## Task instructions
Extract, unchanged, each line of the listing below from its first line through the line that contains "Target, a DUF3958", inclusive, and nothing else.

=-=-=

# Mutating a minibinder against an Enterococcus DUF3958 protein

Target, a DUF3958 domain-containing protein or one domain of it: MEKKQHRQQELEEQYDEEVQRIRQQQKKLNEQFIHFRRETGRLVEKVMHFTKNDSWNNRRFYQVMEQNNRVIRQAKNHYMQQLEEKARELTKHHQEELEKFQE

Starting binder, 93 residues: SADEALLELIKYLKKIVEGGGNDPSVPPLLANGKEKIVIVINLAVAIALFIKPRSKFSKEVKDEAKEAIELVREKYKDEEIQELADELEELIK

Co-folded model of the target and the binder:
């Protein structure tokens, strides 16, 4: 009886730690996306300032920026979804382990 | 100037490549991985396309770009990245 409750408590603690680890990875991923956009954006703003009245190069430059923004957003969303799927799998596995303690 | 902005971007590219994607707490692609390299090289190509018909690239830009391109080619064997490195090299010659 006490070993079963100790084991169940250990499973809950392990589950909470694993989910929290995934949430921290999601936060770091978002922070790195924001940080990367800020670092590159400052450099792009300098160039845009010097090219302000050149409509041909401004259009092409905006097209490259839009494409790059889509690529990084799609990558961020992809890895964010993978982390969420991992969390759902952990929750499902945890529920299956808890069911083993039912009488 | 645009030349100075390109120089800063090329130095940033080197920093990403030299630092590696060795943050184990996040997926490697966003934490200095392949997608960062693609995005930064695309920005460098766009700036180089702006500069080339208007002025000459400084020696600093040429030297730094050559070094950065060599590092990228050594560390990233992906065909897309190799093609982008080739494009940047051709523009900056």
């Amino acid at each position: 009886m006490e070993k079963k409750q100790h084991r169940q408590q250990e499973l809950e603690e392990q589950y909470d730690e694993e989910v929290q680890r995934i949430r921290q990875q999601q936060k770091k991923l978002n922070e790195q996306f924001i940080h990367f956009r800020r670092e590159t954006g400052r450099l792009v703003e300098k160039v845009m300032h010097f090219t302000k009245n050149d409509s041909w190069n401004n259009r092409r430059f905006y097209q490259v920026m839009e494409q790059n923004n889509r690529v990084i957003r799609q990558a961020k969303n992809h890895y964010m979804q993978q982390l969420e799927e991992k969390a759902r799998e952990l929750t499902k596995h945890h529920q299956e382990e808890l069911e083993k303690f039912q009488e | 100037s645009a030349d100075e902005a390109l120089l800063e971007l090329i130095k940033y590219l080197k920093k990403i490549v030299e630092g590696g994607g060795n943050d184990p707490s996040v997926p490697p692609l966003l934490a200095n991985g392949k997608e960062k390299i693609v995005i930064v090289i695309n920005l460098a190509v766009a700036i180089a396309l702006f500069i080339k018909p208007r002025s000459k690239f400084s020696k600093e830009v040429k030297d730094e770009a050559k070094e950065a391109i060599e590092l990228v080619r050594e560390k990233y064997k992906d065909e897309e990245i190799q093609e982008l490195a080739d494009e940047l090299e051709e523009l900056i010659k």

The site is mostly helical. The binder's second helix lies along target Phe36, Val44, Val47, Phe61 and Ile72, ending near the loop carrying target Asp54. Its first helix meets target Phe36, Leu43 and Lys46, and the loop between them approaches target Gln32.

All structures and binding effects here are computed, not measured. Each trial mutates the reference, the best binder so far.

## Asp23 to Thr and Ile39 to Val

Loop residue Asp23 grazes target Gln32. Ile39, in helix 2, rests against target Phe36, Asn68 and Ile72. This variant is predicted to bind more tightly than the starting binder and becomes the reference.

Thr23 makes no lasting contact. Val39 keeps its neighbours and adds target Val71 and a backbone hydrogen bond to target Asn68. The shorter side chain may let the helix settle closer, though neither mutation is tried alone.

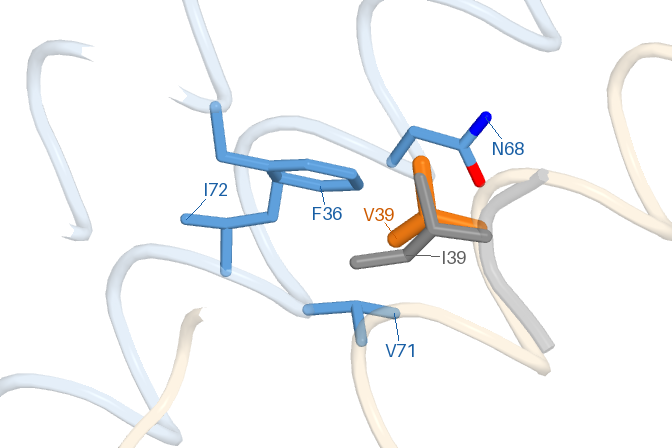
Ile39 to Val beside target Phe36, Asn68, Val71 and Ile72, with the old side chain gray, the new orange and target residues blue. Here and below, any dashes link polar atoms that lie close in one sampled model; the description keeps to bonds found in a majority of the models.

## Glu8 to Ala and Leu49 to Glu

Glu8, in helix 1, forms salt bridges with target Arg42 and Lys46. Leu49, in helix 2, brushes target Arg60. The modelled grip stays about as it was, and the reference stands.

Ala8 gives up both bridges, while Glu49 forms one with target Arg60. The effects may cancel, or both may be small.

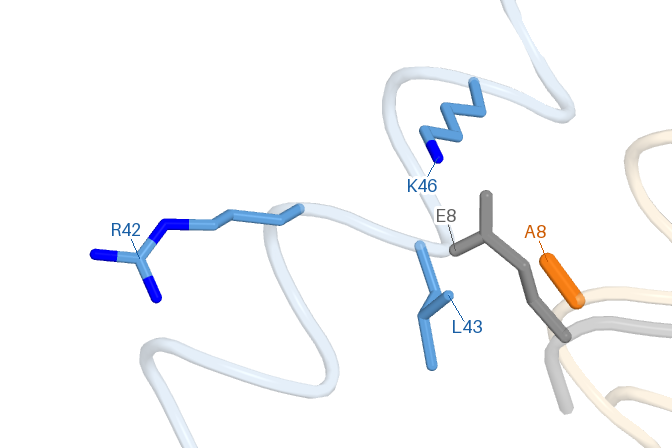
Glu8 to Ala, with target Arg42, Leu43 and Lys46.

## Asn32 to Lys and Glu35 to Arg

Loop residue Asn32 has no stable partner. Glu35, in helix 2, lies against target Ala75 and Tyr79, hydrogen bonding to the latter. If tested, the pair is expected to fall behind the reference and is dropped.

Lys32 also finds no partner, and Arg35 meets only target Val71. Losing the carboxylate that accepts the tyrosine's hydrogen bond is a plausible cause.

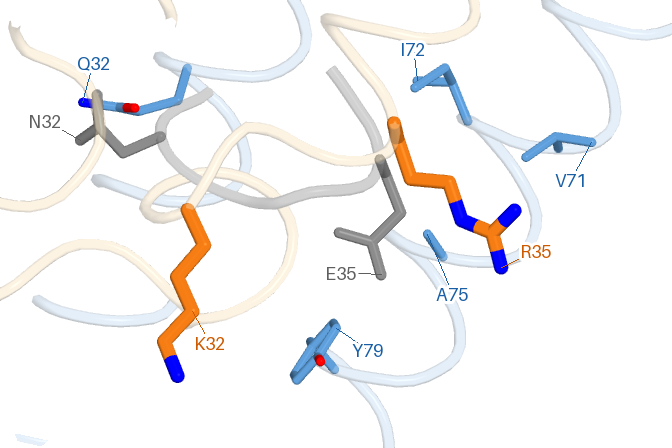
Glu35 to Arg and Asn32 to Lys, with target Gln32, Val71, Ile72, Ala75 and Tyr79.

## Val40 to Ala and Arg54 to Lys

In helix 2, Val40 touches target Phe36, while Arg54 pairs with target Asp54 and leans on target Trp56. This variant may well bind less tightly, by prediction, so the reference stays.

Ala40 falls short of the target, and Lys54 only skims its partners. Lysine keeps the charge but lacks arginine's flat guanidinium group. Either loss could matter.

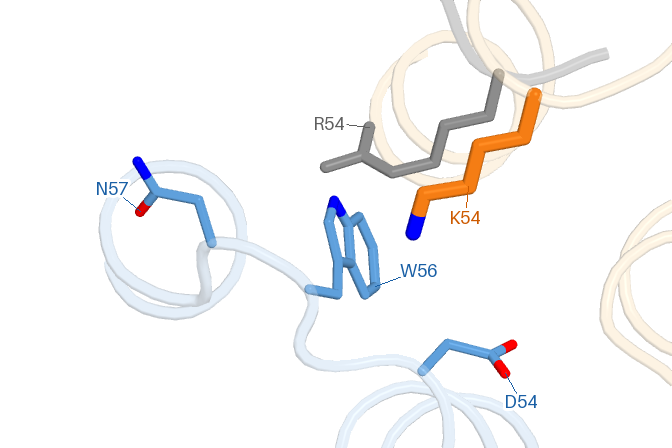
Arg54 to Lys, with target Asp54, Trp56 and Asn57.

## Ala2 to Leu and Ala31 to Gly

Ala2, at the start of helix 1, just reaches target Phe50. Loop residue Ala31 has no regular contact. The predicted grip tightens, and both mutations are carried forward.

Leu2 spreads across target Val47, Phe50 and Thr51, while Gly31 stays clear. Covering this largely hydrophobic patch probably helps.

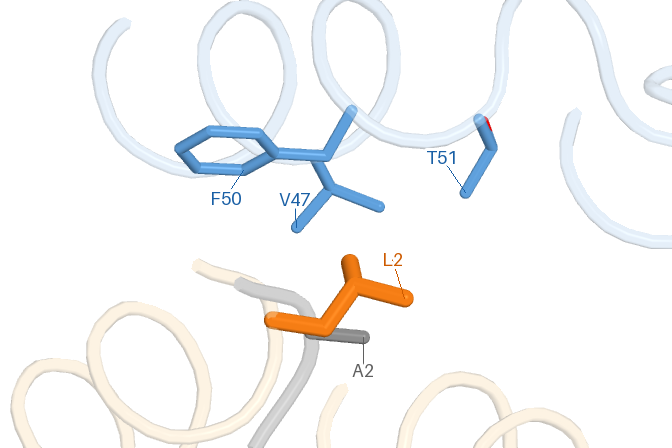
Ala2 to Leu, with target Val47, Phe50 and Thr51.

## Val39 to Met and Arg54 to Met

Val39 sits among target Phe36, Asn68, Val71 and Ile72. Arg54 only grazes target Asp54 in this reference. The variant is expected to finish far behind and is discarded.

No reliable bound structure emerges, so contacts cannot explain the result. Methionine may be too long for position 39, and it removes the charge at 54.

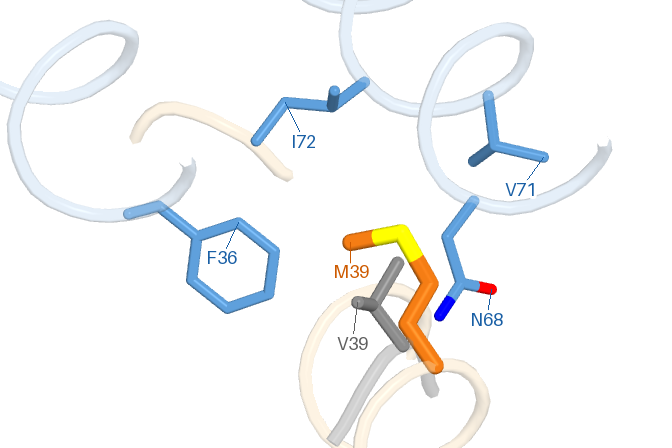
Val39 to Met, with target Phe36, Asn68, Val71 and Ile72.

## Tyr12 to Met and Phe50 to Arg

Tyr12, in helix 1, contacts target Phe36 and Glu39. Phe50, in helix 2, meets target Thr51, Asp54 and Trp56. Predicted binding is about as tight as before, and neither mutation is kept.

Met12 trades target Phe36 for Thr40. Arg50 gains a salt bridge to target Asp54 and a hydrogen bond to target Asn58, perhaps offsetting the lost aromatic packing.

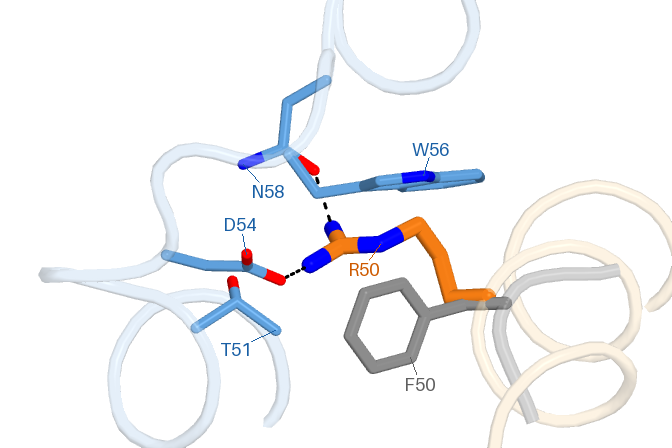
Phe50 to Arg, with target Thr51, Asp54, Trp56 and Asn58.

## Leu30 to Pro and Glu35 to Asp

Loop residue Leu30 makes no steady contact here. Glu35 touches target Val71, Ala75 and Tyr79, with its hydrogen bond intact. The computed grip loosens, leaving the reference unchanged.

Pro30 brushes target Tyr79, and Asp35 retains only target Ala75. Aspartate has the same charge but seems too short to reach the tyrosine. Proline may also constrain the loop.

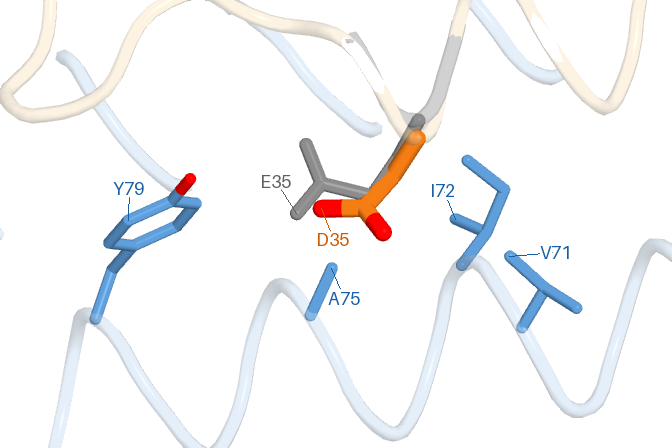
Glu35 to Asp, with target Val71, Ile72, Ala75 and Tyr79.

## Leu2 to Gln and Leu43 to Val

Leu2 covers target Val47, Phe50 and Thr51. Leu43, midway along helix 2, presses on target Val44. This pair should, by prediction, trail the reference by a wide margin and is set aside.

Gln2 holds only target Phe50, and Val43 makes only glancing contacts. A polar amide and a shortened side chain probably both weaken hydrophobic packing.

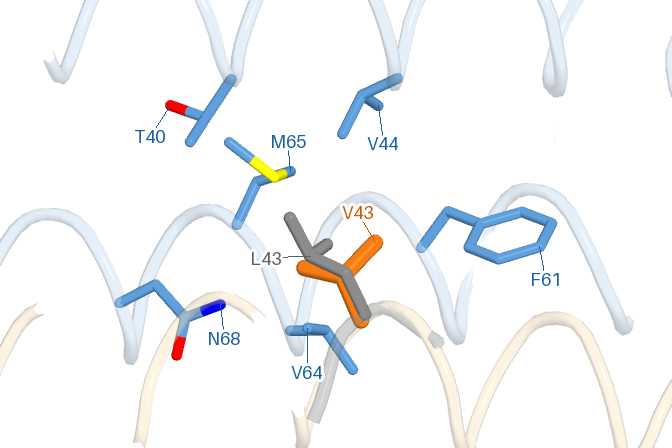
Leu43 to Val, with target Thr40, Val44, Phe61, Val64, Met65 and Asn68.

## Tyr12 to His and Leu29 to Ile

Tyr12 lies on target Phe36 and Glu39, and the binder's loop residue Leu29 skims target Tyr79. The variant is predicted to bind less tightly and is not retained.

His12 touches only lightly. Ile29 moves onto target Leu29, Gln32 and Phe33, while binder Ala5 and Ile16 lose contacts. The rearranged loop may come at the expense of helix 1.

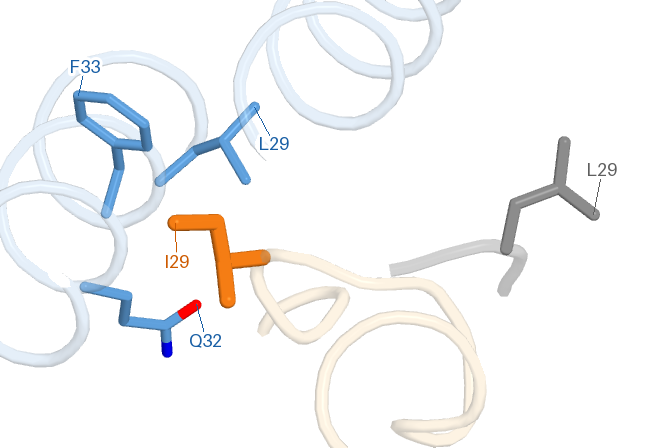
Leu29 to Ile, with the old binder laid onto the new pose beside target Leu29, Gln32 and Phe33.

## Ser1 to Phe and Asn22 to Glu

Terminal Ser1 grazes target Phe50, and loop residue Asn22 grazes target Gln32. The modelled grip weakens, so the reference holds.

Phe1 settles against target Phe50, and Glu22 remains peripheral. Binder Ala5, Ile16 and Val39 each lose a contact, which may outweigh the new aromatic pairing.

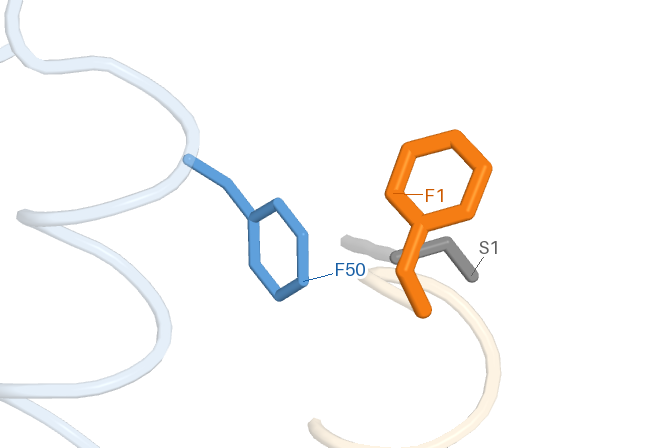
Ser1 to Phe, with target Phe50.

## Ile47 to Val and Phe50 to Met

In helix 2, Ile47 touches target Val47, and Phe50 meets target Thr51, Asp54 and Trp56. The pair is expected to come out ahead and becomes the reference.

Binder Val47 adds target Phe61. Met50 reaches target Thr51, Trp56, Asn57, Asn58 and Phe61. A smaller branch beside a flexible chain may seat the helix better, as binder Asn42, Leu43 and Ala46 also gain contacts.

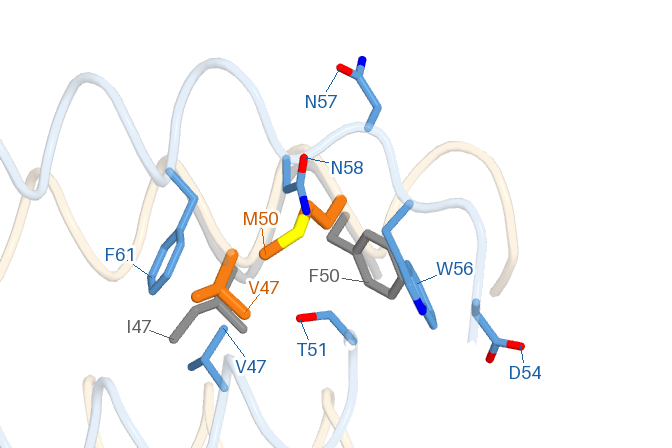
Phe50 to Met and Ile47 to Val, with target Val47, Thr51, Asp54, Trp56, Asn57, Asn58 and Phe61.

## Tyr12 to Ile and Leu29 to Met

=-=-=

## Written response
# Mutating a minibinder against an Enterococcus DUF3958 protein

Target, a DUF3958 domain-containing protein or one domain of it: MEKKQHRQQELEEQYDEEVQRIRQQQKKLNEQFIHFRRETGRLVEKVMHFTKNDSWNNRRFYQVMEQNNRVIRQAKNHYMQQLEEKARELTKHHQEELEKFQE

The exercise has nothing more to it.